Resistive force sensors measure the change in electric resistance R resulting from an induced force. According to Ohm’s law, the resistance is the quotient of voltage and current. Therefore, a resistive transducer registers resistance variations by operation on either constant voltage or current and measuring the other quantity. The electrical resistance varies by changes in geometry, piezo-resistive effects, or deformations of resistive gels. In general, bending beams equipped with strain gauges are used to detect geometric changes because the strain gauge resistance varies when length variations occur. This technique is applied to the DLR-Hand II , . It uses three symmetrical bending beams for force sensing. The quality of the measuring strongly depends on the placement of the gauges and on the structure of the beams. Instead of using strain gauges, thin layers of conductive polymers are places between two electrodes to reduce bending influences. The resistance of resistive gels changes under pressure. Two sensors are usually arranged crossbreeding. Therefore, only forces perpendicular to the surface are detected. This technique is used in the WTS sensors  of weiss robotics.
This paper presents the development of a low-cost and practical force sensor system integrated into a two-finger gripper. Force measuring is a commonly used method and the basis for more complex sensor systems. Therefore, force measuring principles are reviewed regarding cost and usability, followed by the design and evaluation of a twofmger gripper.
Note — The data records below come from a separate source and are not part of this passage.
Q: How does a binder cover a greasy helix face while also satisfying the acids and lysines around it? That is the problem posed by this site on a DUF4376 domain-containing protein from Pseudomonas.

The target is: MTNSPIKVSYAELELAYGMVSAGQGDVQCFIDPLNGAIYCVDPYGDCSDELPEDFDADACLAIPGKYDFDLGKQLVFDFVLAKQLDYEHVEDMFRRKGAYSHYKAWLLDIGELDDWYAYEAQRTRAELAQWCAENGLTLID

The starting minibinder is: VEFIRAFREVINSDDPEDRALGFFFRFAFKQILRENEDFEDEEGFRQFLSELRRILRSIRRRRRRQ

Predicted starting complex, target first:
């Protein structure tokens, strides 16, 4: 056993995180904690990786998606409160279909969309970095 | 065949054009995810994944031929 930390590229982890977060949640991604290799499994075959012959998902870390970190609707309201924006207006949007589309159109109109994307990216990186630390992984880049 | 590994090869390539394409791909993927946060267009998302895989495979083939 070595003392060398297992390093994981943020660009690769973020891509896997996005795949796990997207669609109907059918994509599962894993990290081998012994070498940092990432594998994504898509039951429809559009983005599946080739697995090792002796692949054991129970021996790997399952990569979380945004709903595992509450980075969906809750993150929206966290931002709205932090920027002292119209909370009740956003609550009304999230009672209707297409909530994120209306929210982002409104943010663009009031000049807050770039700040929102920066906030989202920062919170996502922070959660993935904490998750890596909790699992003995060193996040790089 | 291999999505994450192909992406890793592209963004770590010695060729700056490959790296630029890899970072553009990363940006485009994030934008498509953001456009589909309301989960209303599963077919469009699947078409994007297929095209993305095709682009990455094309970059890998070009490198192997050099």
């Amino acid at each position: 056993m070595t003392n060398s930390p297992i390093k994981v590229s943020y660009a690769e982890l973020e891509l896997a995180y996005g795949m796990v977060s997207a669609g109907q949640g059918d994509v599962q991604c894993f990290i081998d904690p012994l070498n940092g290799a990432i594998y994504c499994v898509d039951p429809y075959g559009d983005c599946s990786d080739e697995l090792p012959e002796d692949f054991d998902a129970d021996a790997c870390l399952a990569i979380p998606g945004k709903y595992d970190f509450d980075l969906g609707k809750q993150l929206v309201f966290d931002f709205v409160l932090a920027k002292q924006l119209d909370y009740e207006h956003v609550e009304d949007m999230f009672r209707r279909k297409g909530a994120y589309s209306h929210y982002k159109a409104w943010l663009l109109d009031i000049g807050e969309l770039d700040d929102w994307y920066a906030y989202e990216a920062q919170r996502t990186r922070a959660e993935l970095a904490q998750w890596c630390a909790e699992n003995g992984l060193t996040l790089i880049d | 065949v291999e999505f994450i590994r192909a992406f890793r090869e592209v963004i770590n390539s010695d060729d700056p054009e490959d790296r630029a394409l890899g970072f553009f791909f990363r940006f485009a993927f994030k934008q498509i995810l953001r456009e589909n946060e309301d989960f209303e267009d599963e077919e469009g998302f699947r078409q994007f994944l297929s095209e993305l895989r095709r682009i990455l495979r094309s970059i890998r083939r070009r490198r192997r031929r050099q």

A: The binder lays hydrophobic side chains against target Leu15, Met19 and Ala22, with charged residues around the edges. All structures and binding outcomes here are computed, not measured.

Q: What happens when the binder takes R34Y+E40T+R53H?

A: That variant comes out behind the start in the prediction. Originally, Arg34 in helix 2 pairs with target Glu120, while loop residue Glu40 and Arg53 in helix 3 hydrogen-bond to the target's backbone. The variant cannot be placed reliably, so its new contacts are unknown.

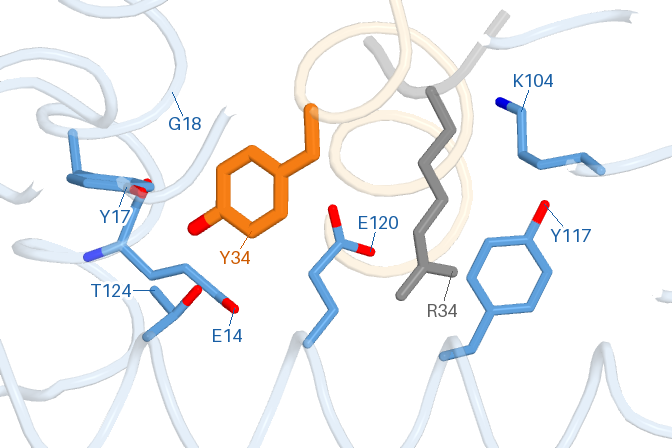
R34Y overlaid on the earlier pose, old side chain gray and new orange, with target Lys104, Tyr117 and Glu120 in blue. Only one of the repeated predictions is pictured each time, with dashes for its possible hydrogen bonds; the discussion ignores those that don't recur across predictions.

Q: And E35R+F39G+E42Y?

After a review of existing force sensing principles and implementations in robotic grippers, we developed a lowcost tactile sensor and evaluated its applicability using a twofmger robotic gripper that was built utilizing rapidprototyping techniques. With the developed system, we were able to successfully grasp delicate objects, like an egg (see Fig. 9), using force feedback from the tactile sensors. However, the evaluation of several experiments has shown that the concept is subject to some restrictions. One major issue is the influence of ferromagnetic materials on the measured forces. In applications where tactile grasping of objects with unknown materials is necessary, a different tactile sensor might be more feasible. The second aspect to consider is the influence of the contact point with the grasped object on the measured force. In applications where grasped objects have a large contact area with the gripper, this influence can be neglected. In other applications, results might be improved by an optimized arrangement of magnets and hall sensors in the gripper fingers. An intelligent fusion of individual sensor signals could be implemented to locate the contact point and to differentiate influences that affect the measurement.